- _What you need to do_:
Each line below that holds the word "from" counts once; state the total number of such lines and nothing else.

= = = = = = =

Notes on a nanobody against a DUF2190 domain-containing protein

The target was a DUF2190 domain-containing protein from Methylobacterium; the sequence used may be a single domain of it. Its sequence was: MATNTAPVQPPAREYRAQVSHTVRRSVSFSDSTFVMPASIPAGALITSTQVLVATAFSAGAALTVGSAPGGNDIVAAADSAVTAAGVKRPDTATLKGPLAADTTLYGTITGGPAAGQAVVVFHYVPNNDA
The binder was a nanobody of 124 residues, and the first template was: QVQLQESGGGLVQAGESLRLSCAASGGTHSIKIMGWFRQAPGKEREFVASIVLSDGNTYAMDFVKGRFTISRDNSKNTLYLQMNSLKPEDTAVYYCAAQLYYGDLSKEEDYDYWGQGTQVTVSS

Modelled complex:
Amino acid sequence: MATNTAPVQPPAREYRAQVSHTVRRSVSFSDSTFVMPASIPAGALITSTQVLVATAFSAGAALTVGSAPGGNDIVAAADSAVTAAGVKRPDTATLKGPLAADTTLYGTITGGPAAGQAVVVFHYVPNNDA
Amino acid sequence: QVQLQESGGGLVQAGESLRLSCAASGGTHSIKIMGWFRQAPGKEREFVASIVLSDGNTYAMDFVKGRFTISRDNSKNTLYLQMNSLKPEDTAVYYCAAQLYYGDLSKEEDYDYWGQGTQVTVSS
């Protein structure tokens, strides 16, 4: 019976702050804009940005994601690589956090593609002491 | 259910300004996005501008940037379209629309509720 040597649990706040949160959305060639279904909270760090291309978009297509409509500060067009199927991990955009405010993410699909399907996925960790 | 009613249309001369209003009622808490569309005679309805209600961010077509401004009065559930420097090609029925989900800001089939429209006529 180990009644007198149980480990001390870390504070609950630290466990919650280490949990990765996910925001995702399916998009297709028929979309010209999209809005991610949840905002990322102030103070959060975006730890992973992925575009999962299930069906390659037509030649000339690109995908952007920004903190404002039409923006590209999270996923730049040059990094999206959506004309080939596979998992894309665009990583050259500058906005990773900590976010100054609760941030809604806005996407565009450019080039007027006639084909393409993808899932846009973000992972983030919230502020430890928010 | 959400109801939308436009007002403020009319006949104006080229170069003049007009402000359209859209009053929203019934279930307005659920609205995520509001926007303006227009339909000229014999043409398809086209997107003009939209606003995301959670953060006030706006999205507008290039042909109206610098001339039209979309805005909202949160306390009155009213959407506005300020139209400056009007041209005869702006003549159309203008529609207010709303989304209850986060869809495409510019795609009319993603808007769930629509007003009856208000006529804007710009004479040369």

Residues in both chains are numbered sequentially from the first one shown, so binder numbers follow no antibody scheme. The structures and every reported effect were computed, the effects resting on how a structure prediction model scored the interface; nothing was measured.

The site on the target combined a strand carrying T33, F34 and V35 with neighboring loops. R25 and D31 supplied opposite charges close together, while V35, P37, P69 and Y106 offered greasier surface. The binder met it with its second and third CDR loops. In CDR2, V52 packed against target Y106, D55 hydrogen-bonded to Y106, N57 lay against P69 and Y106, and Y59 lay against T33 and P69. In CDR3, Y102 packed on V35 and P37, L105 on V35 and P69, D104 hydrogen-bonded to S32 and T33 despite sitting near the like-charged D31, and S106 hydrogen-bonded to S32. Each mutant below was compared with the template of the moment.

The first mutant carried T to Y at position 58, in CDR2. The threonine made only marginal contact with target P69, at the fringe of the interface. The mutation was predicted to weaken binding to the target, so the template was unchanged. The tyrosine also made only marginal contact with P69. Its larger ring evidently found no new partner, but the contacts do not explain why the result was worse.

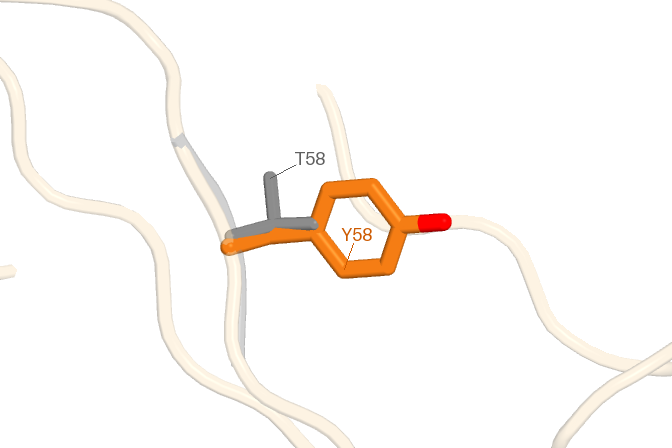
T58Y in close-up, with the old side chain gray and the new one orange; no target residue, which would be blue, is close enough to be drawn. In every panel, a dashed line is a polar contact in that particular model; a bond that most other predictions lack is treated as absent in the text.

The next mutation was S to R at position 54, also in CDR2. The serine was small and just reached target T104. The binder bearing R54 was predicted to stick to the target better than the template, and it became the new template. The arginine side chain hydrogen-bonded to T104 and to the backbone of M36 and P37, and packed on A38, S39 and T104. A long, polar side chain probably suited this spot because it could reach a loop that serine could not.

= = = = = = =

- _Solution to this exercise_:
2